もっと聞こえるようにと、私は隣室と隔てている襖の隣へと移動しました。

 

「私の父は、何よりもネジが大好きなんです。」

牧野さんの声です。

 

「螺旋状になっているショートパスタのフジッリ(スピラーレ)のサラダを食べると、うちの父は『ネジに申し訳ない。』なんて言って謝りだすんですよね。」

再び、牧野さんの声です。

 

「チョロギや巻貝を見ると『自然界の回転に勝つような、綺麗なネジを作りたい。』なんて空に向かって叫びだしたりするんですよね。」

三度、牧野さんの声です。

 

牧野さん!

司様が、女性と初めて二人きりで食事をしているのです!

ご自分のお父様の話ばかりしないで、もう少し気の利いた話をしてください。

 

そして、司様!

牧野さんばかりに話をさせないで、ご自分からも少しは話してくださいっ!

私は、こんなことを心の中で唱えました。

 

そしたらどうでしょう。

「うおっ!」

「きゃっ!」

と、言う声が同時に聞こえたのです。

 

私も司様と同じく『うおっ! 』です。

隣室で何が起こったのでしょうか?

 

司様が牧野さんを押し倒した。

なんてことになっていたら、どうしましょうか?

 

いや。

それは、ありませんね。

二人は同時に驚いた。

 

何が起こったのか、次の反応で判断しないといけません。

この襖がマジックミラーだと、二人の様子を見ることが出来たのですが…。

こう思った時です。

 

「すみませんっ。大丈夫でしたか?あっ、濡れてしまいましたね。本当にすみません。」

焦ったような牧野さんの声が、ハッキリと聞こえてきました。

 

と同時に、司様の笑い声が聞こえてきたのです。

そして、

「お前、本当に下手だなぁ。」

このような司様の声がしました。

 

「はい…。本当にすみません。ジャケット、大丈夫ですか?これで、拭いてください。」

申し訳なさそうな牧野さんの声も、聞こえてきました。

 

どうやら、牧野さんが司様に酌をした際に飲み物を溢してしまい、司様のスーツが濡れてしまったようですね。

そして、牧野さんが司様にハンカチを渡した。

 

「おぅ。サンキュー。これから、特訓な。」

嬉しそうな司様の声が聞こえます。

 

「ビールの後は、日本酒の特訓だからな。」

坊ちゃんは、ちゃっかり次の約束までしていらっしゃいます。

 

 

帰り際。

牧野さんは当然のように電車で帰ろうとされたのですが…。

案の定、司様が大反対され「絶対に送る。」と言い出しました。

 

残念なことにこの料亭からだと、道明寺邸と牧野さんの家は逆方向。

牧野さんもそこに気付いているらしく、

「道明寺支社長に遠回りしてもらうのは、申し訳ないので…。
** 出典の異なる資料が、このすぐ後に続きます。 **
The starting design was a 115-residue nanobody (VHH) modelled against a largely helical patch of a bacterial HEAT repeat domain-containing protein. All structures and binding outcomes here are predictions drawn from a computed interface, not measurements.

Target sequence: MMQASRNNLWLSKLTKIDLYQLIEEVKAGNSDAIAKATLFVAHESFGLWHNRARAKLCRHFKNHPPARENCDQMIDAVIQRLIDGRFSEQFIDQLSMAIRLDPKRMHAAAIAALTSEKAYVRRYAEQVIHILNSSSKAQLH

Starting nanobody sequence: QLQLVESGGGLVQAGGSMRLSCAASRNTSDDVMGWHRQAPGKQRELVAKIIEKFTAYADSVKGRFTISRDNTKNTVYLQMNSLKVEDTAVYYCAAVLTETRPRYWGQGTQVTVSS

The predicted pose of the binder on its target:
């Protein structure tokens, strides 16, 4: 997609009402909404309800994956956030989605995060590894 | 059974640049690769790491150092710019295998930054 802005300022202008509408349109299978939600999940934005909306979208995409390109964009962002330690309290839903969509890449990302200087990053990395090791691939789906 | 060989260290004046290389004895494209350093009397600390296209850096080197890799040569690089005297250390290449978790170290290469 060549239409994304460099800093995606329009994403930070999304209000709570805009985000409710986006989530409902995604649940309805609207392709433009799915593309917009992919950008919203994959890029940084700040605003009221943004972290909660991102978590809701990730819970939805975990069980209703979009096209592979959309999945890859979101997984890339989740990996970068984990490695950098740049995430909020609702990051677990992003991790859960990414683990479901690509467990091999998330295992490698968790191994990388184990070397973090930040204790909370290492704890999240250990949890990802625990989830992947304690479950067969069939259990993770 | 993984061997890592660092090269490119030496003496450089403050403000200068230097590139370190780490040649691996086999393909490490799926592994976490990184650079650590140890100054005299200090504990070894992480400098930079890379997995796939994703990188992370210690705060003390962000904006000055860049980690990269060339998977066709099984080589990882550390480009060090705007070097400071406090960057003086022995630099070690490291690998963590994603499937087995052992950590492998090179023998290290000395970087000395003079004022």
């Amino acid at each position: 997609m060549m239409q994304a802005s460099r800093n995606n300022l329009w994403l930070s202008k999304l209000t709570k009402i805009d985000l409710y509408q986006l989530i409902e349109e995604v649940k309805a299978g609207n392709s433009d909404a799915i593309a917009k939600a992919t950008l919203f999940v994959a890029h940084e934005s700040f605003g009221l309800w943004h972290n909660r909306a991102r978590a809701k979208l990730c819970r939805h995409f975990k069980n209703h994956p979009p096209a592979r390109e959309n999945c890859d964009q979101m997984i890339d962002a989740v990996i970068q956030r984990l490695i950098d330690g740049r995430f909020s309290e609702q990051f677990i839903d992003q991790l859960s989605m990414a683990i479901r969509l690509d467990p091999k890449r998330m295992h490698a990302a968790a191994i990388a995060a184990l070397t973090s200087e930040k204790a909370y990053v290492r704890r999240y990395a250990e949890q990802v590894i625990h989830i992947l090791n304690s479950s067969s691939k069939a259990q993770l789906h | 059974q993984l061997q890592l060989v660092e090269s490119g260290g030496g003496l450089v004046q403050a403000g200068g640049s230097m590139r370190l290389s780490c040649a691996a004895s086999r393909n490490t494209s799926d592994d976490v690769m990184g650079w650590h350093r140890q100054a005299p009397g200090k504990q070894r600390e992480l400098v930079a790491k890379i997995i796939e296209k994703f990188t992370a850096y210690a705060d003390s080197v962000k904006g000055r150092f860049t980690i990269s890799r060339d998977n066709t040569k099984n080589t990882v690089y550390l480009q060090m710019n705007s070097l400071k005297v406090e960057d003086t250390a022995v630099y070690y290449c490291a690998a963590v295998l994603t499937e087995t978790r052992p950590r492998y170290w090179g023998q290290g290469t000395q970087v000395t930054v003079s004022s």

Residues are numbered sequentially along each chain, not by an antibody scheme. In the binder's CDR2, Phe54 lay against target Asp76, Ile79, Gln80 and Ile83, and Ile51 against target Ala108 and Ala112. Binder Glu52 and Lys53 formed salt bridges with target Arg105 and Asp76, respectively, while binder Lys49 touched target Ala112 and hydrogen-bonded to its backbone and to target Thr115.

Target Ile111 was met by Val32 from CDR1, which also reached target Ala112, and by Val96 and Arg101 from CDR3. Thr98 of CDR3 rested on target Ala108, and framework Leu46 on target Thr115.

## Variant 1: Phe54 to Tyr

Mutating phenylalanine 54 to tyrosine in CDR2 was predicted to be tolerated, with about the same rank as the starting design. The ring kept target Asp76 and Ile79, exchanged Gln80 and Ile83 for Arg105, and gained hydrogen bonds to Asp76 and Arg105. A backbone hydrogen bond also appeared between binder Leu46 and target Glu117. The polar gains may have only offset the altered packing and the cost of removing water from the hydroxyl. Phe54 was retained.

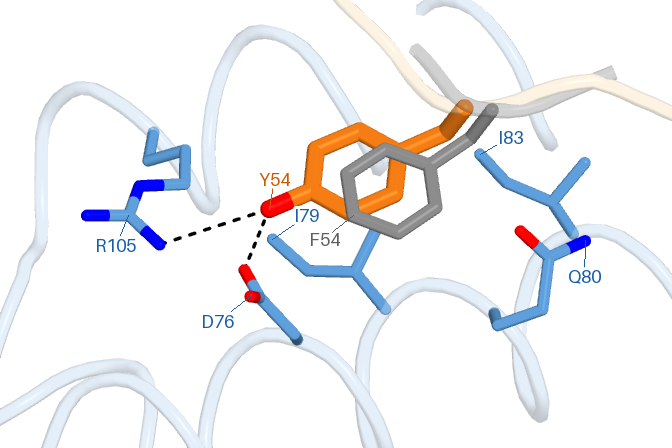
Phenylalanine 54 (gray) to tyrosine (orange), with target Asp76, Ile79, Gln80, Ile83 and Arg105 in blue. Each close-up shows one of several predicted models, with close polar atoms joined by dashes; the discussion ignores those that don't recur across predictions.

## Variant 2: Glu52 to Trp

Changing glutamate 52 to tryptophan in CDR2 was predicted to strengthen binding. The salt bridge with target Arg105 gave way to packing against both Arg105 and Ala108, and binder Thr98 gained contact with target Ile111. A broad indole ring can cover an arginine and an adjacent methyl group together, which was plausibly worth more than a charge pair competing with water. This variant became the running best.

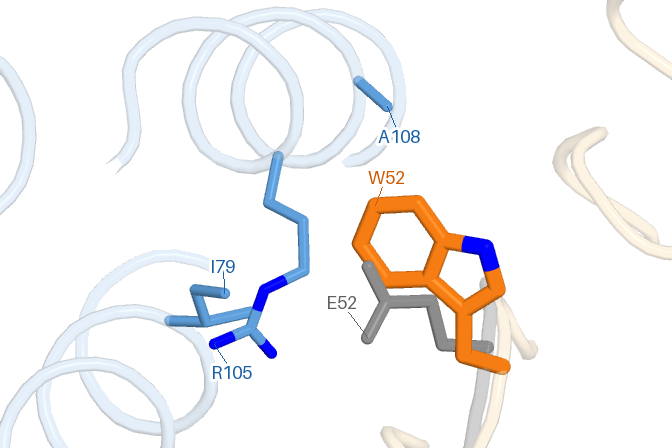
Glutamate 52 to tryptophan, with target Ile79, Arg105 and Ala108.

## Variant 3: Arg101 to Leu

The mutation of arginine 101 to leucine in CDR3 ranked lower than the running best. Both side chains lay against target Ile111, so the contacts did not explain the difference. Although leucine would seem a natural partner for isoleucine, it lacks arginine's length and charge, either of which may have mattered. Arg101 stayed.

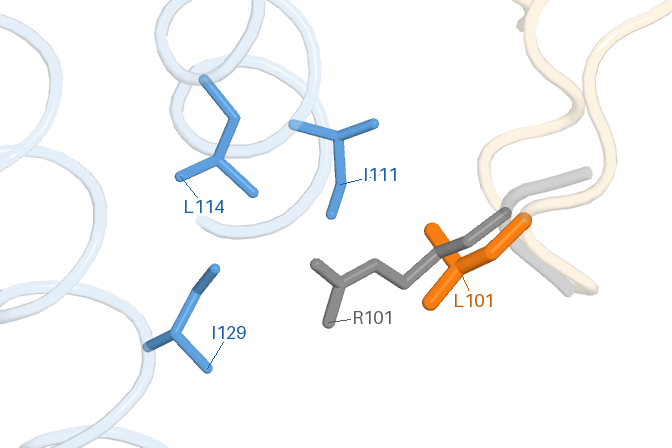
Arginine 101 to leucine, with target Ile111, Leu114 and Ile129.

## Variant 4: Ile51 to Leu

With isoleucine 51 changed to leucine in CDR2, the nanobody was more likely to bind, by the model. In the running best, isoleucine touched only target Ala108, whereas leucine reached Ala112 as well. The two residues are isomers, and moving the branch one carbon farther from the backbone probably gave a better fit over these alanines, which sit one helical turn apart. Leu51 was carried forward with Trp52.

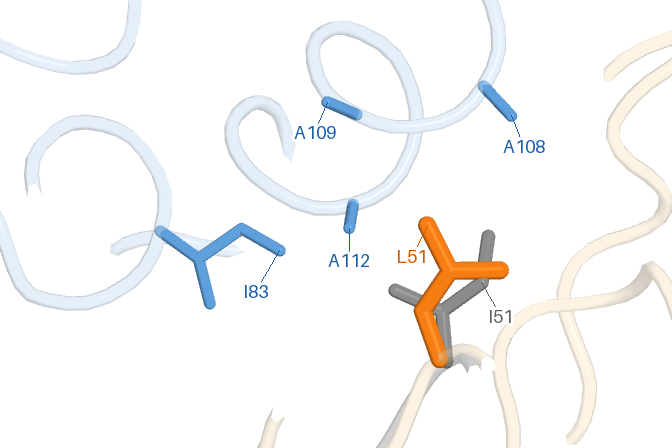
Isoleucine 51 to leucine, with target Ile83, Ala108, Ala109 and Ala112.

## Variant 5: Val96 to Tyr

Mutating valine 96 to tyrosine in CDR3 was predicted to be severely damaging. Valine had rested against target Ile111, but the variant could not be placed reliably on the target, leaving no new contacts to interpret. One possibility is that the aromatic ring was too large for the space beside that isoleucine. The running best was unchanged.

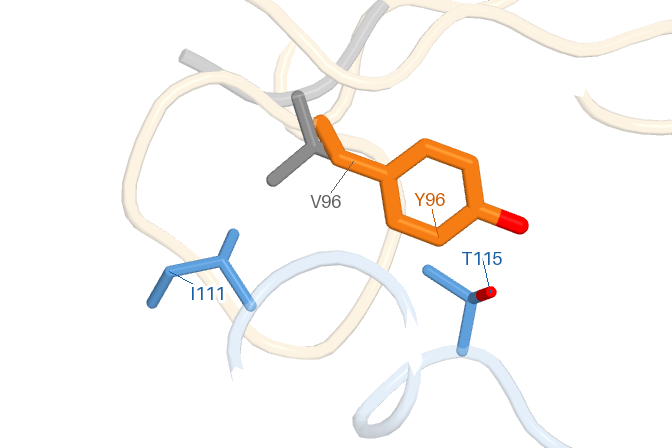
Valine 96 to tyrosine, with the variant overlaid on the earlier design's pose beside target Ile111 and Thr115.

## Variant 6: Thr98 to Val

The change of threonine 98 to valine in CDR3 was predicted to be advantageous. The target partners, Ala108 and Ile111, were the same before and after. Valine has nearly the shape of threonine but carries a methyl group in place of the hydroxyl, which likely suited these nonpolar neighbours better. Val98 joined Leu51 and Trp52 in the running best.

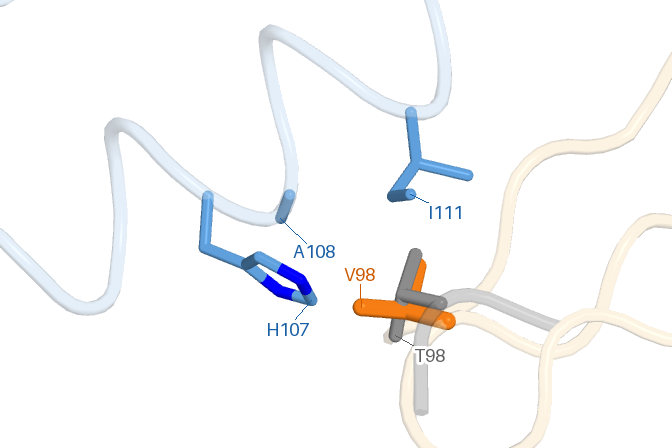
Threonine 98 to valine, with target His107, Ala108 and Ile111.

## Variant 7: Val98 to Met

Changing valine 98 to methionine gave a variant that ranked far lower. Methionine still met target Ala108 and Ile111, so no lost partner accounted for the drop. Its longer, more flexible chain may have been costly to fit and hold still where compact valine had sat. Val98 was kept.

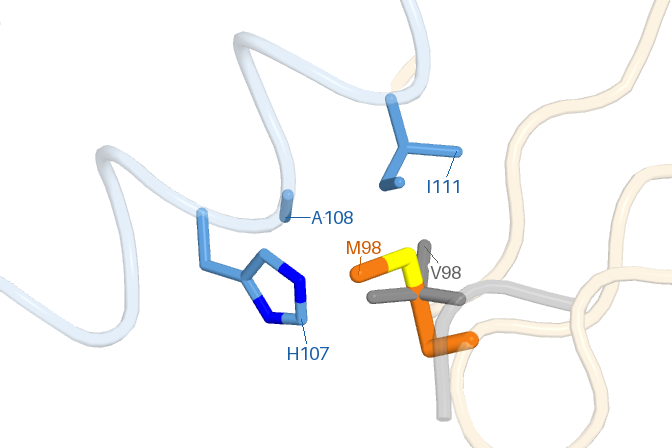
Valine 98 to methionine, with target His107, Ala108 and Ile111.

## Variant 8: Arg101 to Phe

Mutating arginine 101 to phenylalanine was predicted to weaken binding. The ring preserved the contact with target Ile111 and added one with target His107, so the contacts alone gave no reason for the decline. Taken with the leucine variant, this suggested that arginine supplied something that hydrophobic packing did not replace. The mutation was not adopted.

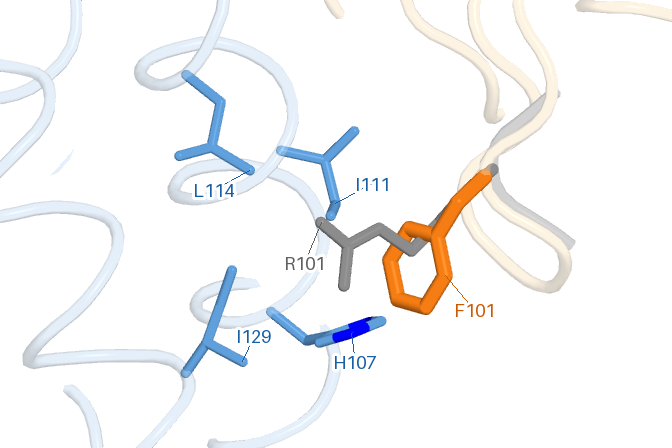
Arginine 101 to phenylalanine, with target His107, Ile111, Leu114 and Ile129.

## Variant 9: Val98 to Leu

」

と辞退されておられます。

 

ですが、このような時間に、女性一人で帰らせるのは心配です。

私は、牧野さんにはタクシーを手配しました。

そんな私を、ジト目で睨んでくる司様。

 

少しでも一緒に牧野さんと過ごしたかったのでしょうか?

それとも、牧野さんのお宅を知りたかったのでしょうか?

どちらにしても、このような司様の行動は初めてです。

 

私はジャケットからスマホを取りだし、ある方にメールを送信しました。

【司様に初恋の兆し】

 

 

 

 

お読みいただきありがとうございます。